Taking the entries below, transcribe only the lines starting with the one with "Scientist: Take that" and going on through the one with "Scientist: Binder S15", exactly as written, without the pictures.

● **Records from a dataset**
**********

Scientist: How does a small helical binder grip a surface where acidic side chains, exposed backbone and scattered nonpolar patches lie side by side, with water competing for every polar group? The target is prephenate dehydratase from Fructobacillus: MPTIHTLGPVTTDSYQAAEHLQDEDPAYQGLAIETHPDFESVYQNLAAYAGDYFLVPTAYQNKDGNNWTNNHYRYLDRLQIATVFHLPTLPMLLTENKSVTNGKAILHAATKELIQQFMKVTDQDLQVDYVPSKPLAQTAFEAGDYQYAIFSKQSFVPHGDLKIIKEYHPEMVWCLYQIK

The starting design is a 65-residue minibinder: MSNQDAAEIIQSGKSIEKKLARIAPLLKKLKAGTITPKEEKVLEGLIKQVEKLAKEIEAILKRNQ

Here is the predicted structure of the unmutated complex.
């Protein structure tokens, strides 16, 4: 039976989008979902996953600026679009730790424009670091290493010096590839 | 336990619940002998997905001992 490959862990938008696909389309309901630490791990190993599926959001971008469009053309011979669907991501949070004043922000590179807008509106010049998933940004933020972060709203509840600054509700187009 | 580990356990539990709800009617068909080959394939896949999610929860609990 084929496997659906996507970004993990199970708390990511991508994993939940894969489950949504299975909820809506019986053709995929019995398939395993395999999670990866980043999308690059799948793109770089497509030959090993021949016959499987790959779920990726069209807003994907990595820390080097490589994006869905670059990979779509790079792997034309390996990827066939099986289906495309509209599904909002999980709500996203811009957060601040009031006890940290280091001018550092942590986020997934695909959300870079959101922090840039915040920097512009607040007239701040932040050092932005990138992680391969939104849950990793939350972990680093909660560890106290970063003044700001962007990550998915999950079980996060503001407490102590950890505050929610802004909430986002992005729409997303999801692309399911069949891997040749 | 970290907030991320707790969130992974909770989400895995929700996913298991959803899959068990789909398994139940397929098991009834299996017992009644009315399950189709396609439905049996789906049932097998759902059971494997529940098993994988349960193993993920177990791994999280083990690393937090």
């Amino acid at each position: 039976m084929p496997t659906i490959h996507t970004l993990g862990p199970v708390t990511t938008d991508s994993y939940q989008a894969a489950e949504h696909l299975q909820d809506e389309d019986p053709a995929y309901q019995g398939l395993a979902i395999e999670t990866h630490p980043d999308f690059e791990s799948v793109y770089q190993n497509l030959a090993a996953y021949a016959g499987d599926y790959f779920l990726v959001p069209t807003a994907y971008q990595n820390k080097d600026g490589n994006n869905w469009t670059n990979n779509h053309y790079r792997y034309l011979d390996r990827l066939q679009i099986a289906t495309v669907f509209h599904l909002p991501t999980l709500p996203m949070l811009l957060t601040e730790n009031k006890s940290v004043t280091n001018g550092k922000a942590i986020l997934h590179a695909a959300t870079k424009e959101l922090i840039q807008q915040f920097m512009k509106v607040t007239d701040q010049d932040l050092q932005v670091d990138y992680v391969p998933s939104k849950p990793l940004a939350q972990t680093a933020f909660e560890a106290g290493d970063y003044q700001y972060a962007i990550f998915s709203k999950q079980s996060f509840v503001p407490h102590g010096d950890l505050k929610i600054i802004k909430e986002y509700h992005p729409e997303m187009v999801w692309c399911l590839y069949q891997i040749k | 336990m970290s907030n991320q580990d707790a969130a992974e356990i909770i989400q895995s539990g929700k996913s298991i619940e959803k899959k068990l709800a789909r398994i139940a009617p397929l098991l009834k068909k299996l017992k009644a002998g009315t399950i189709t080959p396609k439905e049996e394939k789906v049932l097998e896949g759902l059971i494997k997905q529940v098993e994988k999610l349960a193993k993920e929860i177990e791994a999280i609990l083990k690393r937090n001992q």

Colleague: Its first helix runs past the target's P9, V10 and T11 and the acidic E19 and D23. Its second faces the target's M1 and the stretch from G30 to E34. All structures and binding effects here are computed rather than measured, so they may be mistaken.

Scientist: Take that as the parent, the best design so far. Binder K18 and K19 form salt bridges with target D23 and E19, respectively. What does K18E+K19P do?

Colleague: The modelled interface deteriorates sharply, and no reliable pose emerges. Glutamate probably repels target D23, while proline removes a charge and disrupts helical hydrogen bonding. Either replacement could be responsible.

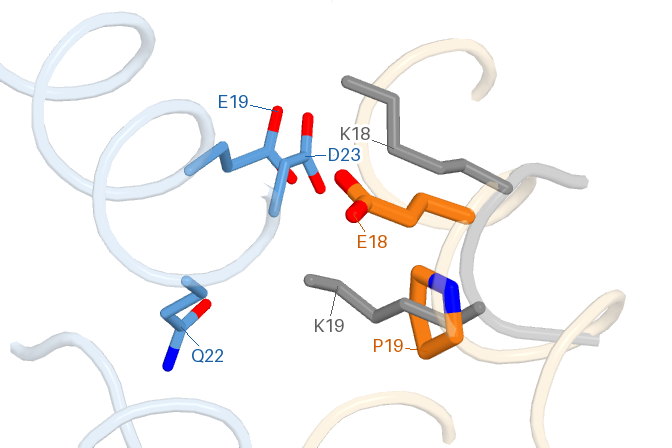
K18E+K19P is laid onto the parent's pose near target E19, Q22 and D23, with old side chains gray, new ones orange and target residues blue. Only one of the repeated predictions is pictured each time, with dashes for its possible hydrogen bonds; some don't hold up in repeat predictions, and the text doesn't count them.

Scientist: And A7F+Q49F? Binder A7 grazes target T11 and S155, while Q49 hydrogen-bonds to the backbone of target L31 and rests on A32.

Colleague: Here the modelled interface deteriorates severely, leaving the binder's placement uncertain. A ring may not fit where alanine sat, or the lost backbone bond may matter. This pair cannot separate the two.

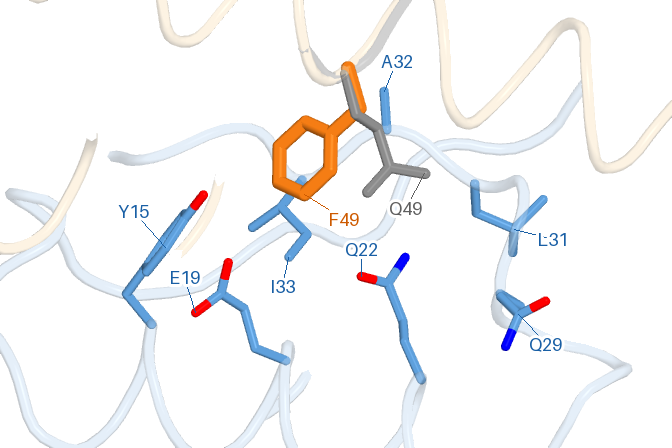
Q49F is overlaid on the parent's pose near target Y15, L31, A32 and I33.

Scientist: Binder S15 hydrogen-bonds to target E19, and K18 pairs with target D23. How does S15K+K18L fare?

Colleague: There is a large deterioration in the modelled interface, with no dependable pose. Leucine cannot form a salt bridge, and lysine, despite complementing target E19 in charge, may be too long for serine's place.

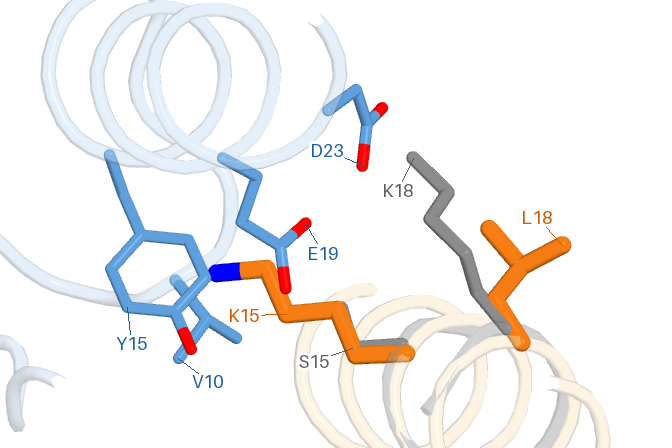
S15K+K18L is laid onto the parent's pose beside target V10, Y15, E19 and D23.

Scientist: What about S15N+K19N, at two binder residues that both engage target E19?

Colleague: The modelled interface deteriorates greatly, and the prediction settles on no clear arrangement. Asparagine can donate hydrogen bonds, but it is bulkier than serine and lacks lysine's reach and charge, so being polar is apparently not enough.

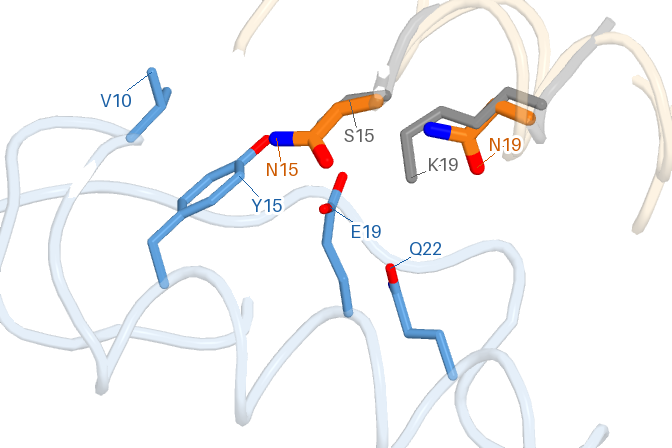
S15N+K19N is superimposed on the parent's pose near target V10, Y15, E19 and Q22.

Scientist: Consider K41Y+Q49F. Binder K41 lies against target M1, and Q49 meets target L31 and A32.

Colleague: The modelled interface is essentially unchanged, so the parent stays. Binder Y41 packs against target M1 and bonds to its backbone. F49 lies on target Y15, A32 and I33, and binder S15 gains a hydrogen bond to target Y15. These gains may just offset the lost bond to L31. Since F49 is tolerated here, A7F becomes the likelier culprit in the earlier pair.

**********

● **Answer to this exercise**
Scientist: Take that as the parent, the best design so far. Binder K18 and K19 form salt bridges with target D23 and E19, respectively. What does K18E+K19P do?

Colleague: The modelled interface deteriorates sharply, and no reliable pose emerges. Glutamate probably repels target D23, while proline removes a charge and disrupts helical hydrogen bonding. Either replacement could be responsible.

K18E+K19P is laid onto the parent's pose near target E19, Q22 and D23, with old side chains gray, new ones orange and target residues blue. Only one of the repeated predictions is pictured each time, with dashes for its possible hydrogen bonds; some don't hold up in repeat predictions, and the text doesn't count them.

Scientist: And A7F+Q49F? Binder A7 grazes target T11 and S155, while Q49 hydrogen-bonds to the backbone of target L31 and rests on A32.

Colleague: Here the modelled interface deteriorates severely, leaving the binder's placement uncertain. A ring may not fit where alanine sat, or the lost backbone bond may matter. This pair cannot separate the two.

Q49F is overlaid on the parent's pose near target Y15, L31, A32 and I33.

Scientist: Binder S15 hydrogen-bonds to target E19, and K18 pairs with target D23. How does S15K+K18L fare?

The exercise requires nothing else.